On my penultimate livestock day i was told id be working with poultry, i wasn't best pleased as id been excited for the day as it was the last one with my livestock buddy and we had planned to have a bit of fun and play with the piglets. But in the end it worked out well and i managed to do everything and im pleased i had some experience with the chickens as i hadn't up until that point and i did want to work on all aspects of the farm. The day i was working we had to move 200 chickens from one area to another and so we set about catching them, well actually Csilla, the poultry pro intern, caught them and them handed them to me and i carried them to the hutch for transporting, she was passing me about 4 or 5 at a time and they weren't that small so it was difficult to keep them from flapping away, some of them were quite flexible too and were straining upwards to try to peck at my fingers.
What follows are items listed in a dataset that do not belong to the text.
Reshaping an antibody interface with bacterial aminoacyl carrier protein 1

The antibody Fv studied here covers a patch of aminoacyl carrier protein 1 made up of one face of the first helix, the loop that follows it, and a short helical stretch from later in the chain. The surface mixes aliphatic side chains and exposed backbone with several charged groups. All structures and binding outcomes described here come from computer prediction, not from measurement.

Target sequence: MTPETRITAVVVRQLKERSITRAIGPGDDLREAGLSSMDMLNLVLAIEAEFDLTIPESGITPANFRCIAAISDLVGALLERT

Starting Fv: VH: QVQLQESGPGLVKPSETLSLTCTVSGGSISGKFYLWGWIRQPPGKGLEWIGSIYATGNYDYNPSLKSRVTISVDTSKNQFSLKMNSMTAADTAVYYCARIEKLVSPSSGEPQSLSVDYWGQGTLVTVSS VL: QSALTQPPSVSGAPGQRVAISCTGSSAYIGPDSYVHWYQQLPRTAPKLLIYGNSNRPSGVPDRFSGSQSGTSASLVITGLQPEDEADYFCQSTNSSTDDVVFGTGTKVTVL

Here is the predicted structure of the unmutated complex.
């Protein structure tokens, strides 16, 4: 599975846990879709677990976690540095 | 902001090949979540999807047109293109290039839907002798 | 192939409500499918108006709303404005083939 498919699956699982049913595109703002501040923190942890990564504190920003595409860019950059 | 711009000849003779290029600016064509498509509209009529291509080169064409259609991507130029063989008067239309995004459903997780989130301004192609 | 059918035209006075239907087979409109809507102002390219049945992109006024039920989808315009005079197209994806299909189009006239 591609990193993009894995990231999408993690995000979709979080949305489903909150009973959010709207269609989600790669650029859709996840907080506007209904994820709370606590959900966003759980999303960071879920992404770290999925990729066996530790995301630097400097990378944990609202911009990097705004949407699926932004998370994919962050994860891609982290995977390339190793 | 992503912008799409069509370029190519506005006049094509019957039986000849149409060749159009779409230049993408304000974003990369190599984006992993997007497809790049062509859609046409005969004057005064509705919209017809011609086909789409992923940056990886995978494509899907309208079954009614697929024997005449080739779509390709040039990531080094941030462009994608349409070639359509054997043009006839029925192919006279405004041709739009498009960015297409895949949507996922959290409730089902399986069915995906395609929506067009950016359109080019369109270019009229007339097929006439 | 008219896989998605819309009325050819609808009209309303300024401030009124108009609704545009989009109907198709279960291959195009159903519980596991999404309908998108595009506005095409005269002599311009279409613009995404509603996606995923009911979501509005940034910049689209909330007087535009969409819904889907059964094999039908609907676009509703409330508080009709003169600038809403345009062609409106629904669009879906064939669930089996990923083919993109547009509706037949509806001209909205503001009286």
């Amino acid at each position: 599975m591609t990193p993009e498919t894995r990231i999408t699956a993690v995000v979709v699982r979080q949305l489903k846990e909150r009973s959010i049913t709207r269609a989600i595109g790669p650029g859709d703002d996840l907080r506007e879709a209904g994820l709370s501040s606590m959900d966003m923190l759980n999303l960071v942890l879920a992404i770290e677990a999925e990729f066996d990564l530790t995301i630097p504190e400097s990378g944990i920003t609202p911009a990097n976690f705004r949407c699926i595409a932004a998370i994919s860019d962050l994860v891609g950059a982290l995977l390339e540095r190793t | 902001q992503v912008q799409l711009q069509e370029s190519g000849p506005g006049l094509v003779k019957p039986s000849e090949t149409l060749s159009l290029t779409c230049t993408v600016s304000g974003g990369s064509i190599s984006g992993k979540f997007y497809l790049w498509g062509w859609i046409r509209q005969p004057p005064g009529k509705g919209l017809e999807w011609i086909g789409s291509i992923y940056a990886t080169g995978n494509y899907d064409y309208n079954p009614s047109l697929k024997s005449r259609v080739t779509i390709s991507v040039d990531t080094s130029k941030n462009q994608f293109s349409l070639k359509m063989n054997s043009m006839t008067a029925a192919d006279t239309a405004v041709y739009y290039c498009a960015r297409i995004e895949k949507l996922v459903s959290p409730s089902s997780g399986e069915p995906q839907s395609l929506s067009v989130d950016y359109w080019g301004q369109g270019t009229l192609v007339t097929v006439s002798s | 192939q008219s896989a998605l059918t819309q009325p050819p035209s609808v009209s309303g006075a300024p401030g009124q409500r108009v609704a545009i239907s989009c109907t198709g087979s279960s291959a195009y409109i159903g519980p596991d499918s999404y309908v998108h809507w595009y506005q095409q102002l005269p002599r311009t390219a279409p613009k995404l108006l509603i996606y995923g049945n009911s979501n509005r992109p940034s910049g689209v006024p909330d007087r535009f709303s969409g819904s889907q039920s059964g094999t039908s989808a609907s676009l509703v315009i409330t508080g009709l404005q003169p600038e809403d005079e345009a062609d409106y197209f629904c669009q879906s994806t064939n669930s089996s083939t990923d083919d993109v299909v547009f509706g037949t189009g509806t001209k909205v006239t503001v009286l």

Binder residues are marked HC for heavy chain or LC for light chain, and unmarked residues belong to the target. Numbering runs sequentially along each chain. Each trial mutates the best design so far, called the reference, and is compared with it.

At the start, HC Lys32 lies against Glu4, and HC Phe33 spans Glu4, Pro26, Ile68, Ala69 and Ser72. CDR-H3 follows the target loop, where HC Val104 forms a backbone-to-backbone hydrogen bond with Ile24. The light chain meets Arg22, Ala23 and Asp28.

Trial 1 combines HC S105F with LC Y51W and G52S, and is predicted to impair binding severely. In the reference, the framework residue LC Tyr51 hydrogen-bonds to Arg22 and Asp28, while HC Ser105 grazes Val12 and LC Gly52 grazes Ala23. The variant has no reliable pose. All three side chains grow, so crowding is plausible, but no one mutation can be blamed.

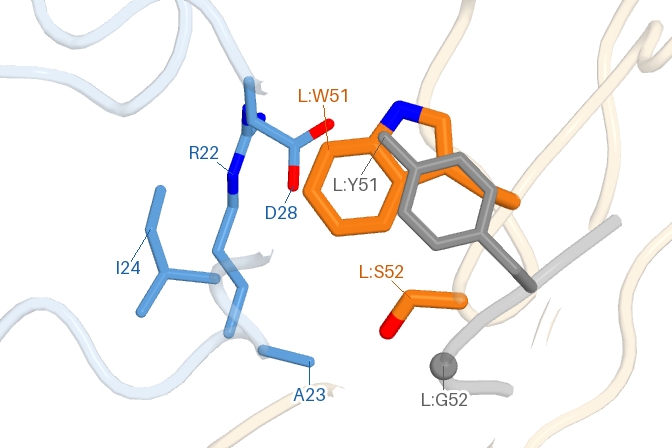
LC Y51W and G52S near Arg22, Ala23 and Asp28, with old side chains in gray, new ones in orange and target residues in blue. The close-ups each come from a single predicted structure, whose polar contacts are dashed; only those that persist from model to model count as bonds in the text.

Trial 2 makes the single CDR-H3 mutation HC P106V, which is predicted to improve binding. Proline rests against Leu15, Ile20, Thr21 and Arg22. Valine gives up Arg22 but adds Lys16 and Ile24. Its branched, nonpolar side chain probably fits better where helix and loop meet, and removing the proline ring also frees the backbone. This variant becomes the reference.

We seemed to be cramming quite a few into one hutch so we stopped and moved them, unfortunately on the short journey one of the chickens didn't make it, we think it had suffocated, it was amazing for me to think that the amount of chickens we had in the hutch for just a very short time is the usual amount for the that sort of space for battery hens where they spend all their time, its just such an awful existence. I think that if they are going to have quite a short life they may as well get to enjoy that time, and our chickens generally do, they have so much space to roam and do as please for much of the time. I also had to help clean out one of the roosting sheds which id been told wasn't a nice job as it smells like ammonia. I was given a set of white overalls and a face mask to keep the dirt (and lice apparently) off me and the smell from getting up my nose but once i got in there and started mucking out it was too hot to keep the mask on and when i took it off i realised that it didn't smell at all so i must have got a good one, lucky me! We were also collecting eggs as we went along and had to remove the hens from each little box to get them which most of them didn't seem to mind and didn't even flap when i reached in, one of the chickens laid an egg in the poultry guys' hand and he passed it to me, it was still warm so it sort of felt like a fresh boiled egg and it was perfectly clean.
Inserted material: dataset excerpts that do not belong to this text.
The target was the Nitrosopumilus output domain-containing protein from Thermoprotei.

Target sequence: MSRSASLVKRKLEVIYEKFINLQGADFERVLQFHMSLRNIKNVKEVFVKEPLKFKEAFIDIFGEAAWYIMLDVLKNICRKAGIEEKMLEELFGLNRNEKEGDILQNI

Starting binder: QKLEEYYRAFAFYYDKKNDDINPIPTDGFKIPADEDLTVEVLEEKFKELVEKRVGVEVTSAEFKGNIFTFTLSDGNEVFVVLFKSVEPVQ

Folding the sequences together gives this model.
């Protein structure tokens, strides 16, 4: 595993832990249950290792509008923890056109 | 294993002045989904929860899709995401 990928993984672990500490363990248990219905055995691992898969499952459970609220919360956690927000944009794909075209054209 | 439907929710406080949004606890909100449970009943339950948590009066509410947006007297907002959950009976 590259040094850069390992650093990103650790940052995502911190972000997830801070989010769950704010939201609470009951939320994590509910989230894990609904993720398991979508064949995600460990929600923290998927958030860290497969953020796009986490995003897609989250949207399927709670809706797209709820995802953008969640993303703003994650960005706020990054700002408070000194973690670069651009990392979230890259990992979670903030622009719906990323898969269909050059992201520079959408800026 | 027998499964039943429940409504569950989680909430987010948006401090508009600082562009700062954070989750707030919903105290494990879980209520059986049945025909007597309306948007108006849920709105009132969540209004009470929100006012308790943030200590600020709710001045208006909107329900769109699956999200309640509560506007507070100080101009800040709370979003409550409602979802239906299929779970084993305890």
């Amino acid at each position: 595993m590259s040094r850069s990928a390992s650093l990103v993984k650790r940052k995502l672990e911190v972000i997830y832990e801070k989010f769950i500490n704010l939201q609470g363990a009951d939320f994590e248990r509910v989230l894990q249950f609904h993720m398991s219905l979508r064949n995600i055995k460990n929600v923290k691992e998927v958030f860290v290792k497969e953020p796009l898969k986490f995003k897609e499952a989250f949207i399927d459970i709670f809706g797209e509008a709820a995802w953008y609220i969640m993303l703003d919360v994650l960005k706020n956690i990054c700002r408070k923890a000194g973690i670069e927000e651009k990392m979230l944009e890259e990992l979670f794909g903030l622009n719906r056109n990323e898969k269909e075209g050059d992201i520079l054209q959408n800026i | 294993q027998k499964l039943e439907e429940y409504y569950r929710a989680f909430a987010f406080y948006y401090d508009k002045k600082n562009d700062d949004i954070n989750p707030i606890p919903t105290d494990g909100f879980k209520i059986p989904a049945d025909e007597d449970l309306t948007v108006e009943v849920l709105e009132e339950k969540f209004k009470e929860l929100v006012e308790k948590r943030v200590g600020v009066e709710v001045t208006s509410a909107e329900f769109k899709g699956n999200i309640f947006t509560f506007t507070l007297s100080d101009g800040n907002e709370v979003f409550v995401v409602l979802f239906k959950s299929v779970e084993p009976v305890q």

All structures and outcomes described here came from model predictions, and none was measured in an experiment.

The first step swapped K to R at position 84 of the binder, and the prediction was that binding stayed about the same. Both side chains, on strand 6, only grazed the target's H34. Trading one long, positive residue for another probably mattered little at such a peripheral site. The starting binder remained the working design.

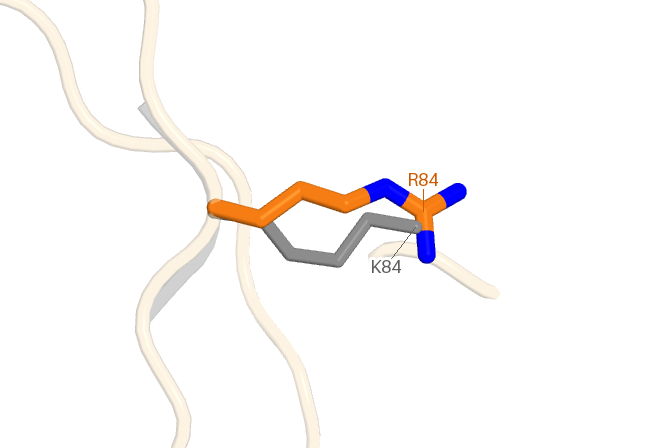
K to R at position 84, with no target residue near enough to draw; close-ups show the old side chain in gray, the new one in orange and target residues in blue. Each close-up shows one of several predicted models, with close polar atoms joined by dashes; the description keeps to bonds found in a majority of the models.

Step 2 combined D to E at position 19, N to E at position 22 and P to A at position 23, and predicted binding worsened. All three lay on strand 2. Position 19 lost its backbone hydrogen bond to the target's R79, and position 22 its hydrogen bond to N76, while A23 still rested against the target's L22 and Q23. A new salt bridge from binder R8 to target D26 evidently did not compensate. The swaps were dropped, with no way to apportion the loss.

On the last three days that i spent at the farm 3 sows farrowed each producing more than 10 piglets, im really starting to worry about how many pigs are on the farm and the amount of pork that is coming back that they just can't sell. The farmer is reluctant to sell the meat elsewhere and so it all just comes back to the farm and a lot of it is kept in freezers which are becoming increasingly full. Most of the piglets were fine but there was one runt in a litter that a had a cut so deep you could see its jaw bone and i found a very little dead one in a growers pen that the growers were trying to eat so i removed it. Pigs seems to like to take themselves away from the group to die.

I did on the whole really enjoy my time at the farm, there were definate ups and downs but it was a very unique experience and im so glad that i was able to do it. I would have liked do some work in the horticulture department as that seemed to be very well organised and there was always something new going on but i was there for a limited time and was already doing quite a few different things.

I enjoyed my livestock best of all as it was so unlike anything i had done before or what i ever imagined i might end up doing and yet it was so interesting and fun and challenging. I never got over my fear of the bigger animals but i did work with them when i had to and tried not to chicken out of certain tasks.

I will miss the interns so much as they were such a lovely bunch of people and there was a community spirit that made even the hardest days bearable, it was the kind of atmosphere id hoped for whilst assuming it could never actually be like that, i was really taken back by the kindness and good humour of every single one of the interns.